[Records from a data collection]
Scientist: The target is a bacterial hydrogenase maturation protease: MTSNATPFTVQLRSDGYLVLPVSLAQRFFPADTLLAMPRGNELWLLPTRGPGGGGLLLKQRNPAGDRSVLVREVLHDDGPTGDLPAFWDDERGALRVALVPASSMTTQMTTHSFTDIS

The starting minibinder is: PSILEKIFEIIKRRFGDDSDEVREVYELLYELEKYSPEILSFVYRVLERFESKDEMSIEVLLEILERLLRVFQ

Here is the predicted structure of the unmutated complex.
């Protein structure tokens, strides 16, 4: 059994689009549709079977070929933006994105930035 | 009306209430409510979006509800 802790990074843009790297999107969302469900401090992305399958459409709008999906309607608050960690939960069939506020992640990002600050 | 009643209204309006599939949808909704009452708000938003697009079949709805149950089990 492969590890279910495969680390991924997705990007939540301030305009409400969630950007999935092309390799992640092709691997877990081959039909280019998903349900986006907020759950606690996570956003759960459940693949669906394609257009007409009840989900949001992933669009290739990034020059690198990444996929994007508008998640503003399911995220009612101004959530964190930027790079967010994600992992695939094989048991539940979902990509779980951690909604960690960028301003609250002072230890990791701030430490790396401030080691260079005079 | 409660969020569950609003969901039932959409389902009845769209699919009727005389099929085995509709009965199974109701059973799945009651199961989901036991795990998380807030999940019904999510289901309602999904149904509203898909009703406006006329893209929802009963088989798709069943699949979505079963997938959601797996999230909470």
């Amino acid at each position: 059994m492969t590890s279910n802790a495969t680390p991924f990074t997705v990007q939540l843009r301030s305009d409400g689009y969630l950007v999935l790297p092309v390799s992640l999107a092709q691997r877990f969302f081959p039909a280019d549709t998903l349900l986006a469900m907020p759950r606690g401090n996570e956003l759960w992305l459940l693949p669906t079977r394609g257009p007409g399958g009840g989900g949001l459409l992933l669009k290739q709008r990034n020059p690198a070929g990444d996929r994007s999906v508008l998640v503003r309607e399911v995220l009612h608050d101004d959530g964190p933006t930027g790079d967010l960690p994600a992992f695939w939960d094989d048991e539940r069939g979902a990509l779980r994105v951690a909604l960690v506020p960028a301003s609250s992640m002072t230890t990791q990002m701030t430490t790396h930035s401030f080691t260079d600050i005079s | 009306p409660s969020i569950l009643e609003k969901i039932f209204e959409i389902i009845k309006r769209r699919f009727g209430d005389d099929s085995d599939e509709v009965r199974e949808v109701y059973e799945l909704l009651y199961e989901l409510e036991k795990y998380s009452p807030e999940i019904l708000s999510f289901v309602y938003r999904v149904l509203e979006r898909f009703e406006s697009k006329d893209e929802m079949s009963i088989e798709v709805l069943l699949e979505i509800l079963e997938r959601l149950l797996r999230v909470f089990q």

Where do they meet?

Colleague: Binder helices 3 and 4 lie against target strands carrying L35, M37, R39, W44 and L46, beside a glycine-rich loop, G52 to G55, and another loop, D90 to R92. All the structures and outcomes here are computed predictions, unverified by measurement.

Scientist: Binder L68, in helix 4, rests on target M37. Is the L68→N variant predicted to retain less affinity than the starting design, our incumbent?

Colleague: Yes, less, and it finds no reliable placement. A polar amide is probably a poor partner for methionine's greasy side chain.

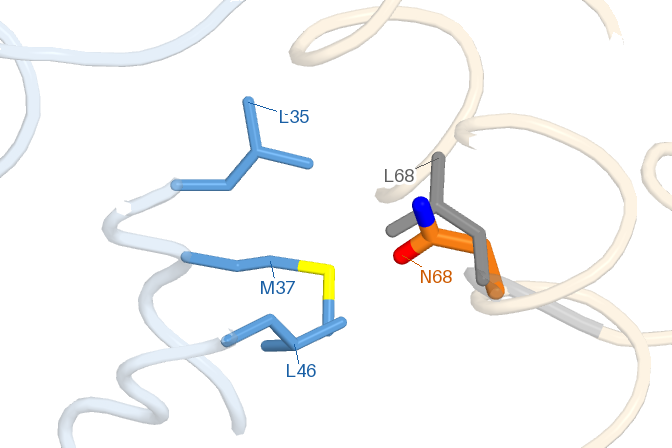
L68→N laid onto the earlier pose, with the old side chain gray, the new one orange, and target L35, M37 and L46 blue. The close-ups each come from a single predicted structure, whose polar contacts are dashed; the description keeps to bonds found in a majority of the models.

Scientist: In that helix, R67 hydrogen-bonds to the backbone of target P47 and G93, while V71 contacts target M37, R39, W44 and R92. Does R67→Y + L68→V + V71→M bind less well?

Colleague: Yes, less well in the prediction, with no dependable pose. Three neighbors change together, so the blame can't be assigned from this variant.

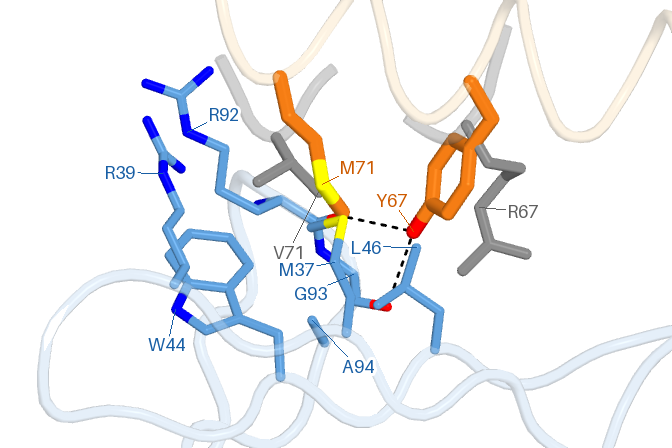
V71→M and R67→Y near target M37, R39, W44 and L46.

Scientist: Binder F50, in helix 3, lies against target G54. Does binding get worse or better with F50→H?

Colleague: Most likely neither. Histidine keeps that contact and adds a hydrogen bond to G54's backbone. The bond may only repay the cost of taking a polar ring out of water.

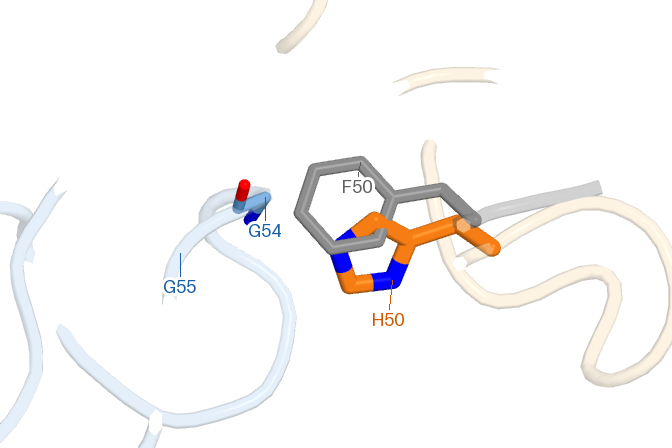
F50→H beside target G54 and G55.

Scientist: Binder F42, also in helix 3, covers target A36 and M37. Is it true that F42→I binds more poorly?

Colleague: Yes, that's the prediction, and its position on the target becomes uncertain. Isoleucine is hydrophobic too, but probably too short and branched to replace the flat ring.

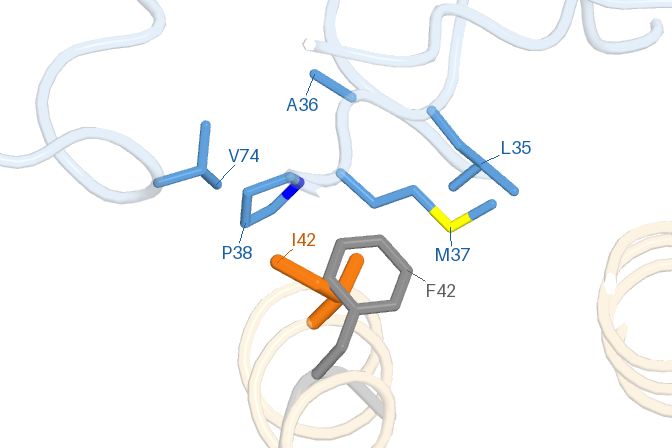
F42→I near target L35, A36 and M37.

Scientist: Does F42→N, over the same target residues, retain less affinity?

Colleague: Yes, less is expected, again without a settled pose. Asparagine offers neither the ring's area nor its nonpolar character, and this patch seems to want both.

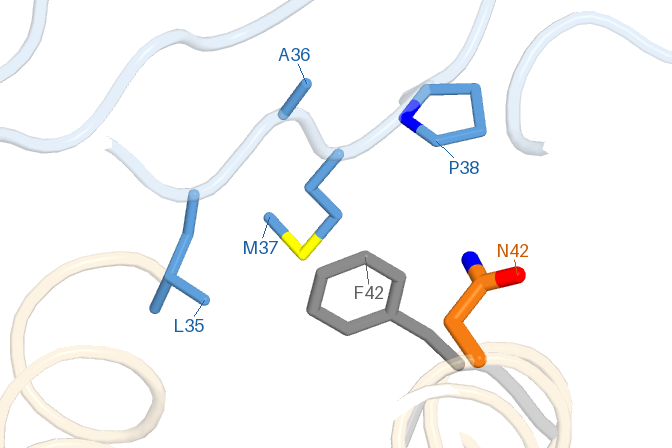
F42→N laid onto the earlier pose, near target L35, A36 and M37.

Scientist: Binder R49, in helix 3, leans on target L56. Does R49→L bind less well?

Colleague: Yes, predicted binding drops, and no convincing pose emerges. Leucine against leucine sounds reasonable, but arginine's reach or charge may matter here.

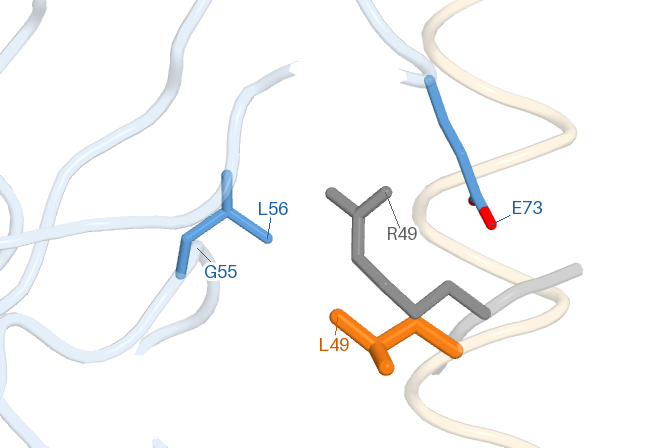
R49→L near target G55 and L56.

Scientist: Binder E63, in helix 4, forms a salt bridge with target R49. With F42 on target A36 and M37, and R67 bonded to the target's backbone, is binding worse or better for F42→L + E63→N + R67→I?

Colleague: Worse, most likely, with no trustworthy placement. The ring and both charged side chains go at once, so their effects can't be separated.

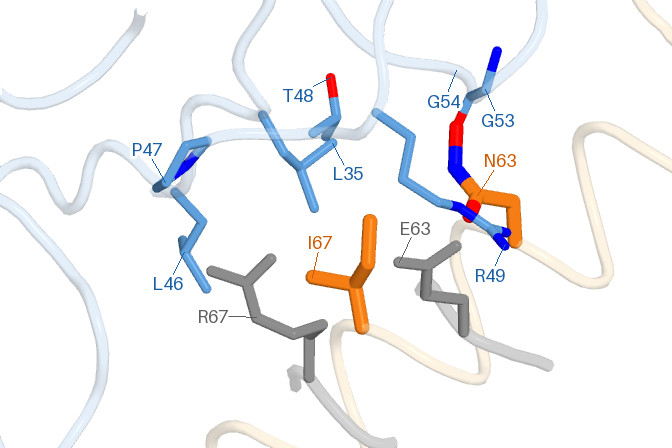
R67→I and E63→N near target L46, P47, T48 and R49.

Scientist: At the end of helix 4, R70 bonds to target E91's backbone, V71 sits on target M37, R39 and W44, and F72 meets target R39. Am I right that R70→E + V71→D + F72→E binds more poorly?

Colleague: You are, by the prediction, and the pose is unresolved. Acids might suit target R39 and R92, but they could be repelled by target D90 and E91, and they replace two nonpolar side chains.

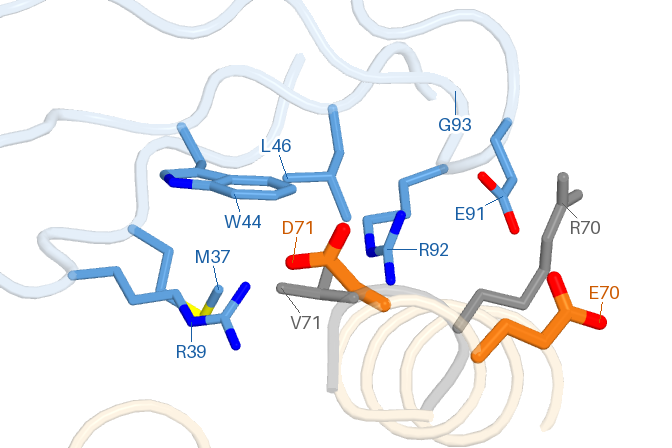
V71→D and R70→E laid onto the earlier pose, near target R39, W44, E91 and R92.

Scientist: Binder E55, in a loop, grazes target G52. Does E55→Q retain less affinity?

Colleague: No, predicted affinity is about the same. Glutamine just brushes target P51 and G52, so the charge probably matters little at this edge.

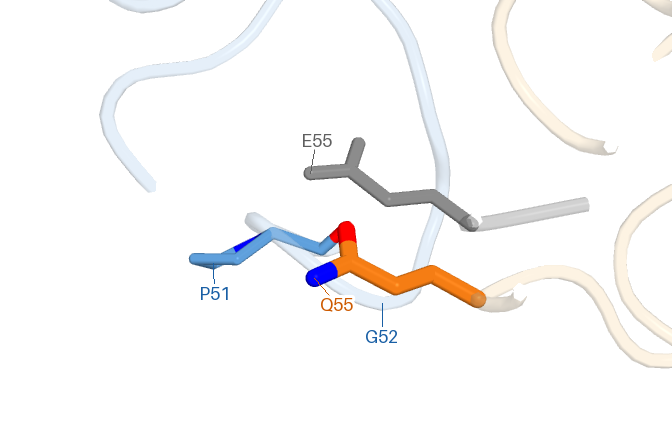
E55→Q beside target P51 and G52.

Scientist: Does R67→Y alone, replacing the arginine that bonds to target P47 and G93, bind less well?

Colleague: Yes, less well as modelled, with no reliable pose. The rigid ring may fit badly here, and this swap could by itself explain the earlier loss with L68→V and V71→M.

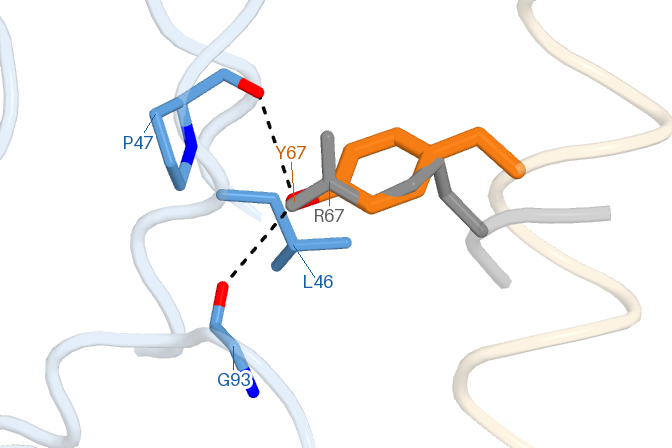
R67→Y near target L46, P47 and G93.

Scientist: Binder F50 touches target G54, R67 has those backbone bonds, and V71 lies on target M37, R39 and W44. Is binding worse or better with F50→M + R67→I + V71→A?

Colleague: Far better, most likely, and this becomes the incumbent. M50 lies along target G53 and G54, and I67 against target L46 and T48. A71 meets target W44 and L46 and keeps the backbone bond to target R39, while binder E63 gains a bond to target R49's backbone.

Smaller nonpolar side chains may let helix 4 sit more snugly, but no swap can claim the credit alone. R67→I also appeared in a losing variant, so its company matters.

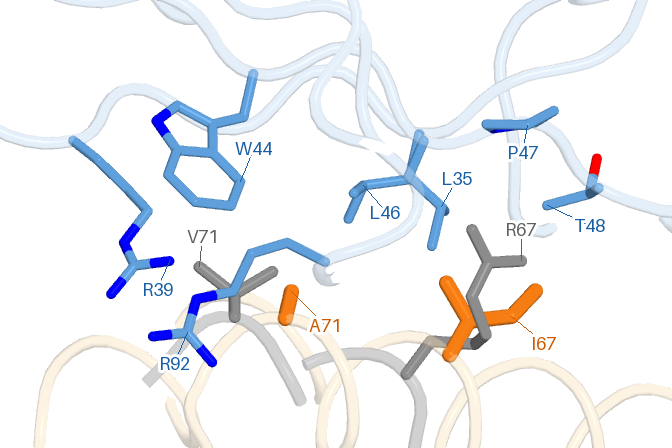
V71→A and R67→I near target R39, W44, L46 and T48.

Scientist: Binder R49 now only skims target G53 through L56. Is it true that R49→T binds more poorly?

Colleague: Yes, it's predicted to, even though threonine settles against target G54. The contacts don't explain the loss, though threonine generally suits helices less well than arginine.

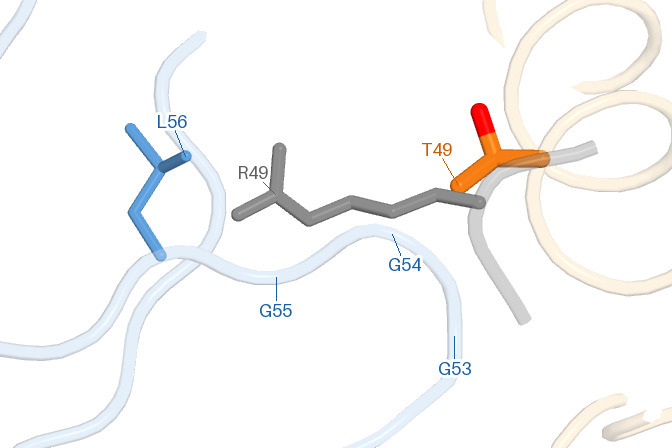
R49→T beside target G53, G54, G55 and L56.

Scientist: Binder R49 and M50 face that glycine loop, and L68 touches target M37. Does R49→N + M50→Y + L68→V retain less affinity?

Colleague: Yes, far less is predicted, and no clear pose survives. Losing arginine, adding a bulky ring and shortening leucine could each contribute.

## Work item
Please give back only the lines between the first line of the entries and the line with "Here is the", both ends included, word for word.

## Answer to the exercise
Scientist: The target is a bacterial hydrogenase maturation protease: MTSNATPFTVQLRSDGYLVLPVSLAQRFFPADTLLAMPRGNELWLLPTRGPGGGGLLLKQRNPAGDRSVLVREVLHDDGPTGDLPAFWDDERGALRVALVPASSMTTQMTTHSFTDIS

The starting minibinder is: PSILEKIFEIIKRRFGDDSDEVREVYELLYELEKYSPEILSFVYRVLERFESKDEMSIEVLLEILERLLRVFQ

Here is the predicted structure of the unmutated complex.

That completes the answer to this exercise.